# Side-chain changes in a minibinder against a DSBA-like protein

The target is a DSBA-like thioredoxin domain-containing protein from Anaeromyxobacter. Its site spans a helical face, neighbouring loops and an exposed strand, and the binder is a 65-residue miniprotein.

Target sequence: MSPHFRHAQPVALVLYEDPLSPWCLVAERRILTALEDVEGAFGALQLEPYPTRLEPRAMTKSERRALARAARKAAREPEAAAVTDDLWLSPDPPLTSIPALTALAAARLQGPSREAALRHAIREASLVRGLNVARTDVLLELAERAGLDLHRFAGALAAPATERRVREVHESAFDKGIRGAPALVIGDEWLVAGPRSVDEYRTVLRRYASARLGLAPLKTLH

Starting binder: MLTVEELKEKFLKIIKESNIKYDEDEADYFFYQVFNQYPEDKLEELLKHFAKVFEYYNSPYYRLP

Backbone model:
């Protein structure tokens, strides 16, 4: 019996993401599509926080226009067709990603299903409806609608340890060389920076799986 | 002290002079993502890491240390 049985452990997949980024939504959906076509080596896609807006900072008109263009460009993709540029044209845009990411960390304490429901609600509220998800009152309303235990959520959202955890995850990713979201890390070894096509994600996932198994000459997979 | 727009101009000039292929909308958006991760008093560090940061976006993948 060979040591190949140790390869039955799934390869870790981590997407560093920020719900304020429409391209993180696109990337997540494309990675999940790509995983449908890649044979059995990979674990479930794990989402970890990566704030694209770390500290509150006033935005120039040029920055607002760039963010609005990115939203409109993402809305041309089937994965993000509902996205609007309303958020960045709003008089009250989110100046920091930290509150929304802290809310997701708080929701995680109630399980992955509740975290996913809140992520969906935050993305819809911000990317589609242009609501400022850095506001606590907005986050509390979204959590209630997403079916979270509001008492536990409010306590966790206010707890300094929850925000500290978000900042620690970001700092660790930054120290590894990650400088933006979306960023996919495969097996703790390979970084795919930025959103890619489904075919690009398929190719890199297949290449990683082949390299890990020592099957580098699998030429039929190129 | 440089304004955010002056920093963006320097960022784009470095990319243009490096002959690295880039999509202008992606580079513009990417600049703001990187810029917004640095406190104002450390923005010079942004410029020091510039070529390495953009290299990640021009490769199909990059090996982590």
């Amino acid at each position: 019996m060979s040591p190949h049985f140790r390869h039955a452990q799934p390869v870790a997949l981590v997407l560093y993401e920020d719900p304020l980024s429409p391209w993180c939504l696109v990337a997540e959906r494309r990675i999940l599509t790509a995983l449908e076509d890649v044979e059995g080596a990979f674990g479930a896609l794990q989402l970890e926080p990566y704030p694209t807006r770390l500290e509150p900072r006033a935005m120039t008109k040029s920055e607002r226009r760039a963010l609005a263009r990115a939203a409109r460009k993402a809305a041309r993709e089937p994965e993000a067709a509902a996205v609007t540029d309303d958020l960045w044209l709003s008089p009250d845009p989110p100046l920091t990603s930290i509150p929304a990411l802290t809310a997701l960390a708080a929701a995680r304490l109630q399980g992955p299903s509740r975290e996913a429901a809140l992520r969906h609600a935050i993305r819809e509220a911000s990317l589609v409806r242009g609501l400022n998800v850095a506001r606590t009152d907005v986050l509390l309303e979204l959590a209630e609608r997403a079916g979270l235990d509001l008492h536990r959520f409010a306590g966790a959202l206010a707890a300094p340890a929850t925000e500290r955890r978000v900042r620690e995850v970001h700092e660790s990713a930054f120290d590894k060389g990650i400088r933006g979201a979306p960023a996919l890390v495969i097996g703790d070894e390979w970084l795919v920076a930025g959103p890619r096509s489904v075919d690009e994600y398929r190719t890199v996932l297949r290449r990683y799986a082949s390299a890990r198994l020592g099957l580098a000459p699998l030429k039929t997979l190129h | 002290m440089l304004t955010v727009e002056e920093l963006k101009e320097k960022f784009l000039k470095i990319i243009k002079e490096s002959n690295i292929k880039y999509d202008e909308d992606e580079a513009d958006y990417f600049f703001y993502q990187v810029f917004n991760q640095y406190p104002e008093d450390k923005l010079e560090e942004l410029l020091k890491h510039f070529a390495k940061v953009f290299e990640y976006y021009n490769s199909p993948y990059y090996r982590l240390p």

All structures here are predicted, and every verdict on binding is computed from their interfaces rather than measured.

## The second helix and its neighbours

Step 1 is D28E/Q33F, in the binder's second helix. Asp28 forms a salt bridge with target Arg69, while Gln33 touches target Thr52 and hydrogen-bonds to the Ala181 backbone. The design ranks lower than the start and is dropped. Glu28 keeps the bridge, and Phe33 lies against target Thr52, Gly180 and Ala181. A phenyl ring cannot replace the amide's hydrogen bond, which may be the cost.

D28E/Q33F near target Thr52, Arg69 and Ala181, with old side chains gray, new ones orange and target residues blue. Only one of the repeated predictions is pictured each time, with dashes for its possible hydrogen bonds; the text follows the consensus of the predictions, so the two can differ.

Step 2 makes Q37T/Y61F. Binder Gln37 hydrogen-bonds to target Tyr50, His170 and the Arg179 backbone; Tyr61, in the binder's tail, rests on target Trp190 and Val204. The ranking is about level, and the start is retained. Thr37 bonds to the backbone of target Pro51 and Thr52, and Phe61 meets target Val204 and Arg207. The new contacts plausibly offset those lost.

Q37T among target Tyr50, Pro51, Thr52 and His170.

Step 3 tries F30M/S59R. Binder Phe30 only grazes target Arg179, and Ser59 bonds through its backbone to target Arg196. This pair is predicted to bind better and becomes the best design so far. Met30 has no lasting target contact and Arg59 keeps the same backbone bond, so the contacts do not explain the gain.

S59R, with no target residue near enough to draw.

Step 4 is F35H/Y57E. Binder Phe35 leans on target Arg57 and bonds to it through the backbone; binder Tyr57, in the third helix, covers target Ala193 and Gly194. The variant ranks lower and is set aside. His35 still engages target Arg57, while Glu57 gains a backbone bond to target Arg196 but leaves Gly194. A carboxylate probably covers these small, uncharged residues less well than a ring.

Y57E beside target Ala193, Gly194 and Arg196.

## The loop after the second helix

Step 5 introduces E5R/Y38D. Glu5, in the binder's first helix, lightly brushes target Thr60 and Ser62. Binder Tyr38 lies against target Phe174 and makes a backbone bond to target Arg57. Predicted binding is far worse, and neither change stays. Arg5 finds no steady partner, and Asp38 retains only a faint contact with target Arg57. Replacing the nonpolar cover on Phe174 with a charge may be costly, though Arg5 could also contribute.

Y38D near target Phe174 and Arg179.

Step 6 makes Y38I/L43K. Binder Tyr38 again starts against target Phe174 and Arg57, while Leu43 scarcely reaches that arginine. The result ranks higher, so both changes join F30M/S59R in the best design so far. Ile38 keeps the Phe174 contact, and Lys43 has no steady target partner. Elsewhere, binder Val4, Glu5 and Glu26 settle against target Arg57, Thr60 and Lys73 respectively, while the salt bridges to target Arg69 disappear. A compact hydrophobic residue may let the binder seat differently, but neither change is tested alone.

What you have to do: Only the lines from the first line of the records through the line with "The target is" should be reproduced, exactly and with nothing added.

Response area:
# Side-chain changes in a minibinder against a DSBA-like protein

The target is a DSBA-like thioredoxin domain-containing protein from Anaeromyxobacter. Its site spans a helical face, neighbouring loops and an exposed strand, and the binder is a 65-residue miniprotein.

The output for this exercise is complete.